Data for this exercise.
##############################

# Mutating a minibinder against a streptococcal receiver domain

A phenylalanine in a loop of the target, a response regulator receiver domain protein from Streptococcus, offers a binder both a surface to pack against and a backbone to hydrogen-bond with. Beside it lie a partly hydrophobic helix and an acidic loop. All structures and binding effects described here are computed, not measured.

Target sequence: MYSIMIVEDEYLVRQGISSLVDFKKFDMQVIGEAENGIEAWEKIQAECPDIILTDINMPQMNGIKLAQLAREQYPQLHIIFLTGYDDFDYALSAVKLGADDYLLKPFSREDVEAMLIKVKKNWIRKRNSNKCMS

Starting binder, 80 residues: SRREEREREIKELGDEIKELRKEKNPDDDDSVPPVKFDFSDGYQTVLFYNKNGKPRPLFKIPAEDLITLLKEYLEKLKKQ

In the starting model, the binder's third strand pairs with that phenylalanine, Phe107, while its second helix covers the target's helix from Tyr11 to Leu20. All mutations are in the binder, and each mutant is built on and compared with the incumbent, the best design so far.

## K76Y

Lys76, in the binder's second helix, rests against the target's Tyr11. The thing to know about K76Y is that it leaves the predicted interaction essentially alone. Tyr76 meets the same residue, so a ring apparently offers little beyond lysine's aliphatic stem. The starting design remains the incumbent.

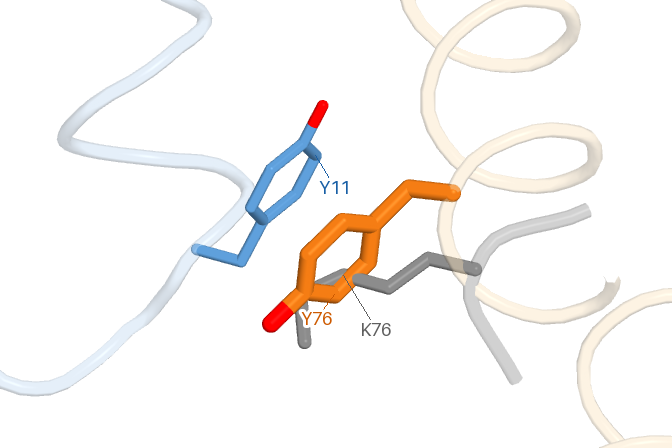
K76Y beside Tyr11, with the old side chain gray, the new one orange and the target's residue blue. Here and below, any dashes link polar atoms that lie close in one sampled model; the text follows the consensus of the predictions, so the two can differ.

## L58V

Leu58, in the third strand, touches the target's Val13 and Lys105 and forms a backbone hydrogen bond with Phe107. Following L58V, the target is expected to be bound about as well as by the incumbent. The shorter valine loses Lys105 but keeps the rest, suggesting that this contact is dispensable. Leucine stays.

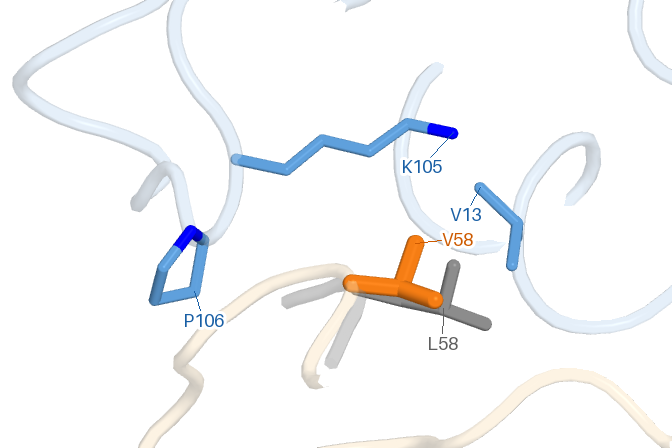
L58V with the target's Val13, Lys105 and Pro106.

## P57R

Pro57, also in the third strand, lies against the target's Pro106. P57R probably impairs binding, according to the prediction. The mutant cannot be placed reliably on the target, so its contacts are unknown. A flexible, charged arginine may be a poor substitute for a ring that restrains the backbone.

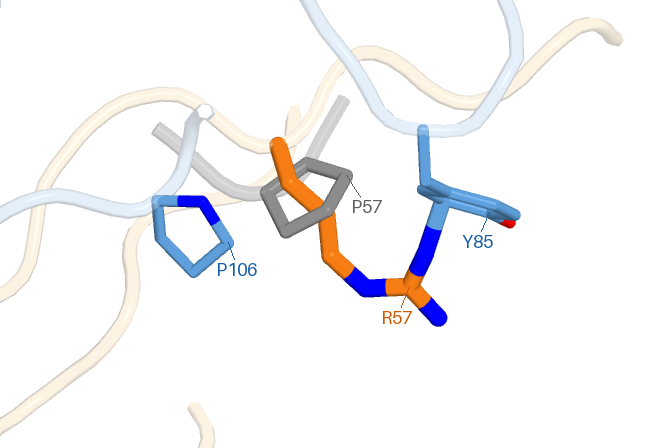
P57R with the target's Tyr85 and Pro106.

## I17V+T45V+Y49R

##############################

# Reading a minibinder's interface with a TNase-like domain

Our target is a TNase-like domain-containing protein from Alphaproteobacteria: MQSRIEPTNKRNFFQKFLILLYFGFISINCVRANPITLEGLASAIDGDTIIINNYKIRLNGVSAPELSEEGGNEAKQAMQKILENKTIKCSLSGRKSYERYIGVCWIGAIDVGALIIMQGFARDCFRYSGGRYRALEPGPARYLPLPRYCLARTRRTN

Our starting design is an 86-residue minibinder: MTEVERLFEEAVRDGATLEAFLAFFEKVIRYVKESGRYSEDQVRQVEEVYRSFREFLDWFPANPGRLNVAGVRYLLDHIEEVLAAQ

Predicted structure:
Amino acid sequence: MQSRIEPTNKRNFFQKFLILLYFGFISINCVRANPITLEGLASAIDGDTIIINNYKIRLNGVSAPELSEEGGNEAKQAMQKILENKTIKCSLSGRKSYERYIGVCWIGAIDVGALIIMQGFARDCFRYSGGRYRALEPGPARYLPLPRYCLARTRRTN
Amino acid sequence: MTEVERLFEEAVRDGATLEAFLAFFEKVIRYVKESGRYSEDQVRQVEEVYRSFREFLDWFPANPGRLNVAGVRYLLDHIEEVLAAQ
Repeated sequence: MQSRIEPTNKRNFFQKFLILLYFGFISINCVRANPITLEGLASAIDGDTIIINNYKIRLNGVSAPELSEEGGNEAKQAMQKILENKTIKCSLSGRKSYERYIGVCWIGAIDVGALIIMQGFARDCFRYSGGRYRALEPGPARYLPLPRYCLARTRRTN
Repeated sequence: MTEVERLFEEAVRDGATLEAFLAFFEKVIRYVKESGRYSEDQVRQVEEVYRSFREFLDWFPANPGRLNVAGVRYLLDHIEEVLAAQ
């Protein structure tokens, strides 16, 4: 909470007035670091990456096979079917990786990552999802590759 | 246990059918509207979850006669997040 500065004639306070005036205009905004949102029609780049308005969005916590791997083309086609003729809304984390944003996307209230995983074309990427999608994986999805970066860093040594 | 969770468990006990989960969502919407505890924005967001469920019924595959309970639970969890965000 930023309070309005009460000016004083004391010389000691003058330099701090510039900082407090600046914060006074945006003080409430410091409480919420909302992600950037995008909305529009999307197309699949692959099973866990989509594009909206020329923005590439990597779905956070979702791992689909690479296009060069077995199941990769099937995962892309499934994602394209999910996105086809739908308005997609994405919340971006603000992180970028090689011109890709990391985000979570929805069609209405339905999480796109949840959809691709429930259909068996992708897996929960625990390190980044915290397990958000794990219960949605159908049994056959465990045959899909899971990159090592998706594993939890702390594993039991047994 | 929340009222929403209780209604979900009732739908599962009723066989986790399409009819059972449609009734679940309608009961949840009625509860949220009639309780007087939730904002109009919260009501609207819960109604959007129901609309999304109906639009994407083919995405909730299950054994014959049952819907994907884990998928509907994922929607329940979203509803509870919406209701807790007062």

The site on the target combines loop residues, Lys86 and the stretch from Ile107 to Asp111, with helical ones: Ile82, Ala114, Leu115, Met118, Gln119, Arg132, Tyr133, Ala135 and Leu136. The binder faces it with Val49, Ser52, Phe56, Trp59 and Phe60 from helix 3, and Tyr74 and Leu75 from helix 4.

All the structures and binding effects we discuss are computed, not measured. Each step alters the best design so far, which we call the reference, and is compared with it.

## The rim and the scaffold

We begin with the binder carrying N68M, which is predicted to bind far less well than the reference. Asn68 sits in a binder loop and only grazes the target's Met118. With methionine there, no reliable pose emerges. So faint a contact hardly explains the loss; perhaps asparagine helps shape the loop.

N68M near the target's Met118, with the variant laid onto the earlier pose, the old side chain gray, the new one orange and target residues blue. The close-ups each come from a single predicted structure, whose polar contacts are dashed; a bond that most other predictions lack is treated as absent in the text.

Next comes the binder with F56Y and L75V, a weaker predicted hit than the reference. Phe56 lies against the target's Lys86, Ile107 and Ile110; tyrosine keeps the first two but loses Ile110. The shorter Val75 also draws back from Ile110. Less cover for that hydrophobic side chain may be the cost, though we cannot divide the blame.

##############################

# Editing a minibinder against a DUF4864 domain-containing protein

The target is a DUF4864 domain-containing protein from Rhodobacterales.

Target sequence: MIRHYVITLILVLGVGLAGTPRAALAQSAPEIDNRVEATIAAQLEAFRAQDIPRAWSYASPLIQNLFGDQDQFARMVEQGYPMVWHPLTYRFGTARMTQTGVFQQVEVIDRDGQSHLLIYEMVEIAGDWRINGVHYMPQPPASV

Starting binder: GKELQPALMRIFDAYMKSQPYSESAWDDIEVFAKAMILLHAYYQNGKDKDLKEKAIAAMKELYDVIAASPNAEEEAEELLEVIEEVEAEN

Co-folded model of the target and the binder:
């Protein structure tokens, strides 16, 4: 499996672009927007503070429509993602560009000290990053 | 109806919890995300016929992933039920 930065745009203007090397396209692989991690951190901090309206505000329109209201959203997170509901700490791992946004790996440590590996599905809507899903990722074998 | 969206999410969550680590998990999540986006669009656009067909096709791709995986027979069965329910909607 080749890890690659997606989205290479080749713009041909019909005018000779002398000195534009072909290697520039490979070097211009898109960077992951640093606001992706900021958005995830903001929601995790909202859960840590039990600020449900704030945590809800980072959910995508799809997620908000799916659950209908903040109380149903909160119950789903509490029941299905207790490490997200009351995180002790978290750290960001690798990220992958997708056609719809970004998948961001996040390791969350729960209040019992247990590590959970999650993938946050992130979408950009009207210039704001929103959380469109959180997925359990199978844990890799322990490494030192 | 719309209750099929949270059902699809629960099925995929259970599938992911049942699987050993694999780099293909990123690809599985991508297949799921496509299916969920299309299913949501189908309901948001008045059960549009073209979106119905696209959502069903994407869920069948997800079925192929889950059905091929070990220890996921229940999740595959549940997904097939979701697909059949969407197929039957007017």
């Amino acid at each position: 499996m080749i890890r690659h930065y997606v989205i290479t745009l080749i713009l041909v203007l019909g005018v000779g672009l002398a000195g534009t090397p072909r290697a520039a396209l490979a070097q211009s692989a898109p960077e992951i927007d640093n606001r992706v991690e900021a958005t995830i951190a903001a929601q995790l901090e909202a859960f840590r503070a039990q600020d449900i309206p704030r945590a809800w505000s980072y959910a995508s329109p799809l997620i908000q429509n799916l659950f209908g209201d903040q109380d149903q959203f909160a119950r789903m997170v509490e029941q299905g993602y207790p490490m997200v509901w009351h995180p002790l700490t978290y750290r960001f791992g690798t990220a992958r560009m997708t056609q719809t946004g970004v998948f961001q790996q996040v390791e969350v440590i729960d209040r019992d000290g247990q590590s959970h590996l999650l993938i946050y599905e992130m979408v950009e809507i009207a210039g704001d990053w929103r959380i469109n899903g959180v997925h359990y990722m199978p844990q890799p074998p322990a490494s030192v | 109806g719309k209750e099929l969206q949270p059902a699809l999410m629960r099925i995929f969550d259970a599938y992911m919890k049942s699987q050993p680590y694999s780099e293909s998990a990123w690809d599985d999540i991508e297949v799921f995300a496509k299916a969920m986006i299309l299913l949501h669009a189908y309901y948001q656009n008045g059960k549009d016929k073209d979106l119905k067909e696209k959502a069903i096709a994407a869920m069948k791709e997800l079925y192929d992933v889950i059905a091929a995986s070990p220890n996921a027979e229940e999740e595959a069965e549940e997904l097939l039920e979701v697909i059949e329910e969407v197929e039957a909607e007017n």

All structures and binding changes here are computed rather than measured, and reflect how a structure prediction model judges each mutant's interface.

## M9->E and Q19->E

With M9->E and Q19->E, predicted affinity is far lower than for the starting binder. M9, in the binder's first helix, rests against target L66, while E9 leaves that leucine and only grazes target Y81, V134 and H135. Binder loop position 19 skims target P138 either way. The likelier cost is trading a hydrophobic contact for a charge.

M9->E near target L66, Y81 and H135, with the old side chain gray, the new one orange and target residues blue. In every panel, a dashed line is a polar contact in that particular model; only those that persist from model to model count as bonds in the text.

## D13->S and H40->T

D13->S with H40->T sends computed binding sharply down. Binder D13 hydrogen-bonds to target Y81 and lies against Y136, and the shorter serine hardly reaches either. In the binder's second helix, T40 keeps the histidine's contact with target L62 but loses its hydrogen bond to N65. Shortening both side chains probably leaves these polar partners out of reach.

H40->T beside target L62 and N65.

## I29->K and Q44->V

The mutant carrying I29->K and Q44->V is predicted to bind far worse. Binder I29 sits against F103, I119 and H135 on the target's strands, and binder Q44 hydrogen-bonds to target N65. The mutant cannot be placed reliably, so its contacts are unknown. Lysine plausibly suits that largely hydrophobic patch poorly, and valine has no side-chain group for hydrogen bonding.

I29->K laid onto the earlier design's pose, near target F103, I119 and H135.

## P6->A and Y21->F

##############################

Exercise description.
Every line above between the one containing "Pro57, also in" and the one containing "## I17V+T45V+Y49R", those two included, is to be printed exactly. No pictures go into the copy.

Answer for this exercise.
Pro57, also in the third strand, lies against the target's Pro106. P57R probably impairs binding, according to the prediction. The mutant cannot be placed reliably on the target, so its contacts are unknown. A flexible, charged arginine may be a poor substitute for a ring that restrains the backbone.

P57R with the target's Tyr85 and Pro106.

## I17V+T45V+Y49R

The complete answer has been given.